§ **PROVIDED RECORDS**
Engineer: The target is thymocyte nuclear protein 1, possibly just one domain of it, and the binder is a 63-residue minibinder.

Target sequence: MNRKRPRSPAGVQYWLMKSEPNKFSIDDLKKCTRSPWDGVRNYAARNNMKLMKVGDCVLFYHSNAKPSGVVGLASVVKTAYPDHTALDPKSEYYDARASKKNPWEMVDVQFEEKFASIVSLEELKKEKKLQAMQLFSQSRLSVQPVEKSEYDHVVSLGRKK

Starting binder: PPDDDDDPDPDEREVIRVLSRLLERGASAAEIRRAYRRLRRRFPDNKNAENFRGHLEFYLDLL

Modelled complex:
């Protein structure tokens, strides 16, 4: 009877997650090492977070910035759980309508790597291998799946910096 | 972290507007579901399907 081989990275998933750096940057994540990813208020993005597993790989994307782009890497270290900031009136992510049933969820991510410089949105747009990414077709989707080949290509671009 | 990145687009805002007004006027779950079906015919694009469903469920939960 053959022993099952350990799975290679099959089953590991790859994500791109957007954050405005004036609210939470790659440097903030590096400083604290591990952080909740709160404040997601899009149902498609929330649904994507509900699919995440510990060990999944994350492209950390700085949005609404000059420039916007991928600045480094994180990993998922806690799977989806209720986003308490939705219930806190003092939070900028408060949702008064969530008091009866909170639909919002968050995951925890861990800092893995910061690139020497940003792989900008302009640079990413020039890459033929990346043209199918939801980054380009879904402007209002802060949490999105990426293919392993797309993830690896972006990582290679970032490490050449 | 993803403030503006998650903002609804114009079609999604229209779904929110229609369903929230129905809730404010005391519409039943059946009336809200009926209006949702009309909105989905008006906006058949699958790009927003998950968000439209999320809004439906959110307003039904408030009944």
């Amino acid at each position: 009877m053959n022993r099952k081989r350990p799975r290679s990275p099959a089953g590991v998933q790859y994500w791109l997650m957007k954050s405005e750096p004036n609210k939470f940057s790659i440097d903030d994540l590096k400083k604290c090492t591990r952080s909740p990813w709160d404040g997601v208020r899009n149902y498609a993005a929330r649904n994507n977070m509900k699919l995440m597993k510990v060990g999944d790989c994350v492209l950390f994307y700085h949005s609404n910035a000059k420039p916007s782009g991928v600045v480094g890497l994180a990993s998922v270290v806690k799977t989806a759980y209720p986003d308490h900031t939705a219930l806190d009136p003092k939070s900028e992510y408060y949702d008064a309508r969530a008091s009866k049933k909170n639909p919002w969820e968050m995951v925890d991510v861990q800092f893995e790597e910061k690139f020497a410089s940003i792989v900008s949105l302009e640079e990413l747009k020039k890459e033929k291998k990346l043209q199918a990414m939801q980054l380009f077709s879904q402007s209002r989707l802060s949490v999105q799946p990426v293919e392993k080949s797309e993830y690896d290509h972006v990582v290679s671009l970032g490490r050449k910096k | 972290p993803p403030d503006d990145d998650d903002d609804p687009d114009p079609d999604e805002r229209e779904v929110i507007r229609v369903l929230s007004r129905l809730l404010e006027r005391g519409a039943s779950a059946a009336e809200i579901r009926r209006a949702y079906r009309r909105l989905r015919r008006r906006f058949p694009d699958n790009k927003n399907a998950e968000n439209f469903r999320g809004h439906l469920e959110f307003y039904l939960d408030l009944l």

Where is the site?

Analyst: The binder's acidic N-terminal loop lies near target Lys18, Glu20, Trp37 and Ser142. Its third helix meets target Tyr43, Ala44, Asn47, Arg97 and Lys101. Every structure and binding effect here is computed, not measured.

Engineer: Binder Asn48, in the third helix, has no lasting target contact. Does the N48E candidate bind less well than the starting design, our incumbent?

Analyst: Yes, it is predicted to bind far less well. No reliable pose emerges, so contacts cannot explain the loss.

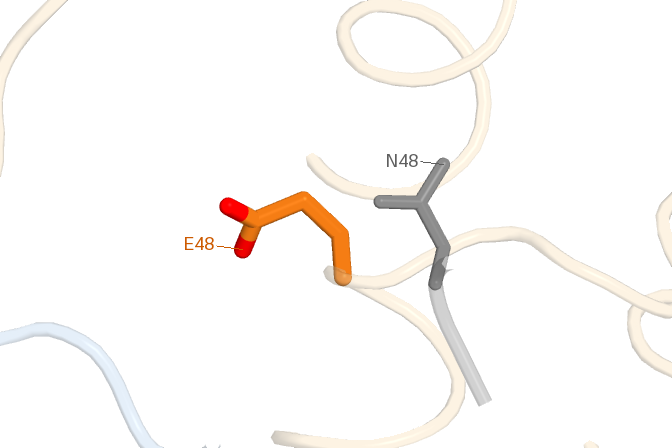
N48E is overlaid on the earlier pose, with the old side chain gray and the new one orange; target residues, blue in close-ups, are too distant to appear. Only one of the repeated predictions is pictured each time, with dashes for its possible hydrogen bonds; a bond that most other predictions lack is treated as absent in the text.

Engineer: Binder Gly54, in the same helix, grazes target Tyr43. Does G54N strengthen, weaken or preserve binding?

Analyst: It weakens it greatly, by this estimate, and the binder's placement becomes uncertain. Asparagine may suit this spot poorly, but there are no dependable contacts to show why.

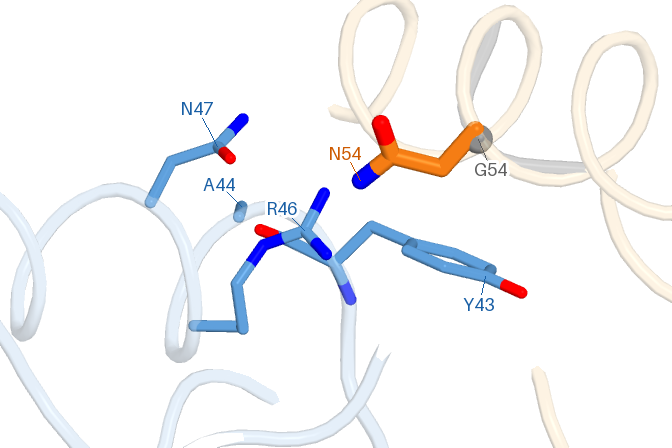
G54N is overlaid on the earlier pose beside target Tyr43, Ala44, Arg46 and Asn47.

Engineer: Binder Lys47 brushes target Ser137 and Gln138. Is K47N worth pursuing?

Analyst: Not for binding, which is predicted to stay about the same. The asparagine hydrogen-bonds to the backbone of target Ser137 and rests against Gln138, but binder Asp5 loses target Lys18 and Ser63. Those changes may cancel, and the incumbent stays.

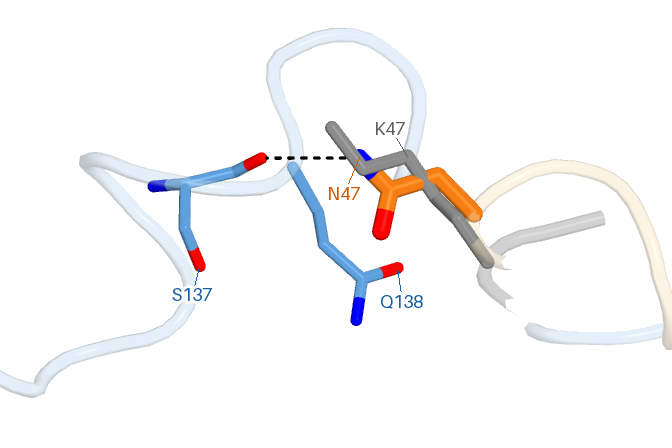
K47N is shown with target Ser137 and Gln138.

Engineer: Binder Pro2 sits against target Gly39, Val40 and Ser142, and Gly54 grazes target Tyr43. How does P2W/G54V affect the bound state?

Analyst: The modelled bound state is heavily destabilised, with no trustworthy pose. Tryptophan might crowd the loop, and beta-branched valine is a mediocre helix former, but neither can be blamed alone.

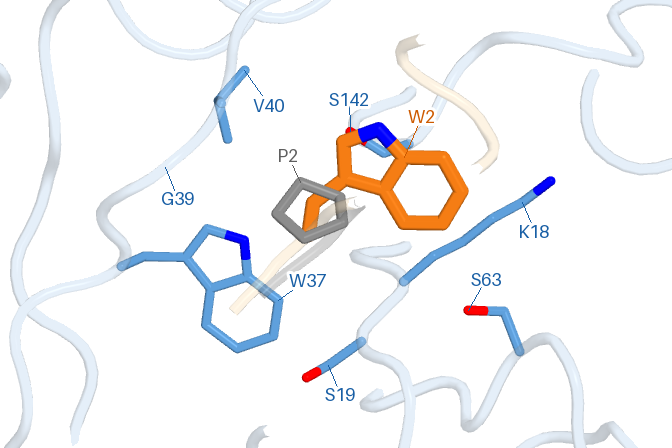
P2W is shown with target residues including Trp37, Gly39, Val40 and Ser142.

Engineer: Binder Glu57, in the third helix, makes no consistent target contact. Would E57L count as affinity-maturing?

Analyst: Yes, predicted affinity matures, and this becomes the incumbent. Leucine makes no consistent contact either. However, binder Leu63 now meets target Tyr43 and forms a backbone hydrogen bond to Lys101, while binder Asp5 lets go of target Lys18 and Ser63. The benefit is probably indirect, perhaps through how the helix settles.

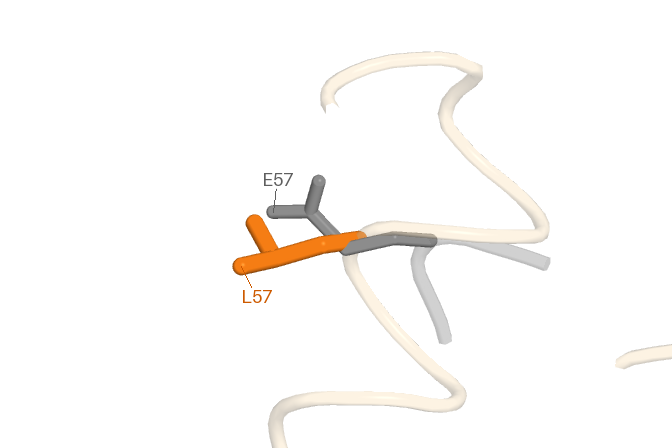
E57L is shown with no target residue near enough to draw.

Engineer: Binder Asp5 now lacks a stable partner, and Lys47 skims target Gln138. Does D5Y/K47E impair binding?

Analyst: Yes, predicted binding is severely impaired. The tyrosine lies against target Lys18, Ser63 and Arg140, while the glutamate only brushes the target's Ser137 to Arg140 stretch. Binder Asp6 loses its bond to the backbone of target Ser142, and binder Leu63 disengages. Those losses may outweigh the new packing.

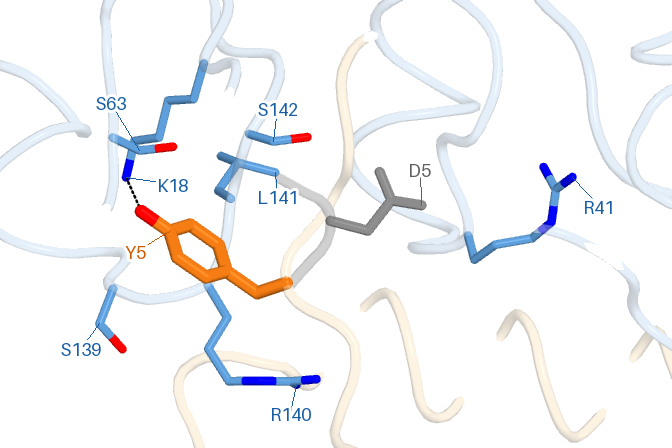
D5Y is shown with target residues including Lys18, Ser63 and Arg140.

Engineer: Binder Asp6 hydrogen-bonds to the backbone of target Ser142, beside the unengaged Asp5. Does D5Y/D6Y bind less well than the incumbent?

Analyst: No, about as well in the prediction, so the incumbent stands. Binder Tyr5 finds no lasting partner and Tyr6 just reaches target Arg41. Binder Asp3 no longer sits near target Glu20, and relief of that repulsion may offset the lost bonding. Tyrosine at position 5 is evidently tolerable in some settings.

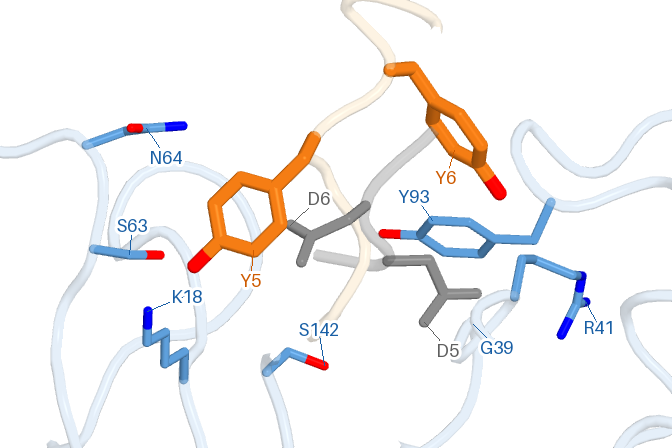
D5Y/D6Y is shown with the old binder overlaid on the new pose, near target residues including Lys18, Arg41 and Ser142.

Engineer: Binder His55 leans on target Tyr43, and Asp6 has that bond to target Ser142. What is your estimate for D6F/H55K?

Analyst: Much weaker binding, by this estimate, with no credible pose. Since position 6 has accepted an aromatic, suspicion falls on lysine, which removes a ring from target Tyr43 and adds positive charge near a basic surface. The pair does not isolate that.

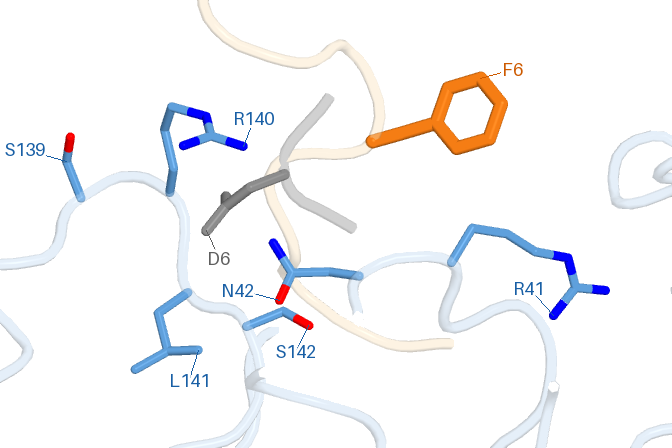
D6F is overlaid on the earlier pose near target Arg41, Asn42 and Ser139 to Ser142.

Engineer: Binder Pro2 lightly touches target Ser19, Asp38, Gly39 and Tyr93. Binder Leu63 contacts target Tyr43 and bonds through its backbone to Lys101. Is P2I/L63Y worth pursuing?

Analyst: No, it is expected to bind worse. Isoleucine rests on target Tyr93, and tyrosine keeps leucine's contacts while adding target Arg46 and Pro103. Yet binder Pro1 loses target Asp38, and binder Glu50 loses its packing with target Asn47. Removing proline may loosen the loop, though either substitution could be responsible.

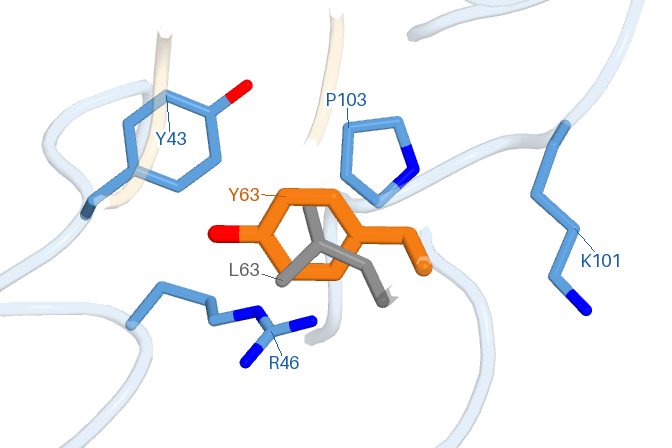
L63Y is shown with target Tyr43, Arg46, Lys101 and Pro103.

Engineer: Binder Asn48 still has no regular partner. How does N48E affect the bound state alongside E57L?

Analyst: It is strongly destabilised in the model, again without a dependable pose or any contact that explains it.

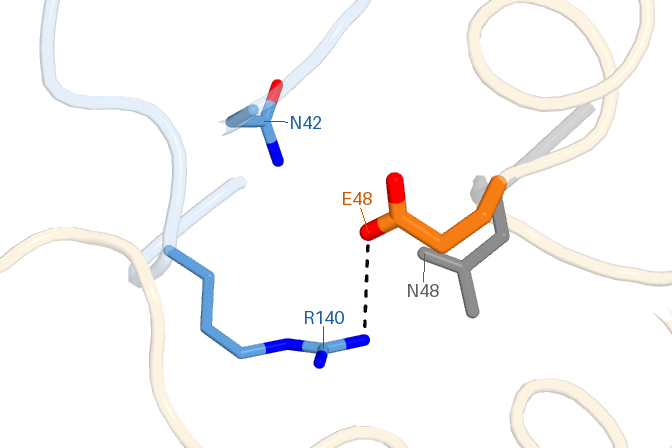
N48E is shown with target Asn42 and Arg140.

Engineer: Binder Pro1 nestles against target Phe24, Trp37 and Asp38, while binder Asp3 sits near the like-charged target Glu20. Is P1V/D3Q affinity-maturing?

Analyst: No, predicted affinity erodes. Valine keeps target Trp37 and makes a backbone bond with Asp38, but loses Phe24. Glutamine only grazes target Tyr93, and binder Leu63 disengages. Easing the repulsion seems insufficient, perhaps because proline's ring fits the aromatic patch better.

§ **WORK TO COMPLETE**
Print exactly the lines above that run from the one with "Engineer: Binder Lys47" down to the one with "Engineer: Binder Asp6", and omit the pictures.

§ **ANSWER BELOW**
Engineer: Binder Lys47 brushes target Ser137 and Gln138. Is K47N worth pursuing?

Analyst: Not for binding, which is predicted to stay about the same. The asparagine hydrogen-bonds to the backbone of target Ser137 and rests against Gln138, but binder Asp5 loses target Lys18 and Ser63. Those changes may cancel, and the incumbent stays.

K47N is shown with target Ser137 and Gln138.

Engineer: Binder Pro2 sits against target Gly39, Val40 and Ser142, and Gly54 grazes target Tyr43. How does P2W/G54V affect the bound state?

Analyst: The modelled bound state is heavily destabilised, with no trustworthy pose. Tryptophan might crowd the loop, and beta-branched valine is a mediocre helix former, but neither can be blamed alone.

P2W is shown with target residues including Trp37, Gly39, Val40 and Ser142.

Engineer: Binder Glu57, in the third helix, makes no consistent target contact. Would E57L count as affinity-maturing?

Analyst: Yes, predicted affinity matures, and this becomes the incumbent. Leucine makes no consistent contact either. However, binder Leu63 now meets target Tyr43 and forms a backbone hydrogen bond to Lys101, while binder Asp5 lets go of target Lys18 and Ser63. The benefit is probably indirect, perhaps through how the helix settles.

E57L is shown with no target residue near enough to draw.

Engineer: Binder Asp5 now lacks a stable partner, and Lys47 skims target Gln138. Does D5Y/K47E impair binding?

Analyst: Yes, predicted binding is severely impaired. The tyrosine lies against target Lys18, Ser63 and Arg140, while the glutamate only brushes the target's Ser137 to Arg140 stretch. Binder Asp6 loses its bond to the backbone of target Ser142, and binder Leu63 disengages. Those losses may outweigh the new packing.

D5Y is shown with target residues including Lys18, Ser63 and Arg140.

Engineer: Binder Asp6 hydrogen-bonds to the backbone of target Ser142, beside the unengaged Asp5. Does D5Y/D6Y bind less well than the incumbent?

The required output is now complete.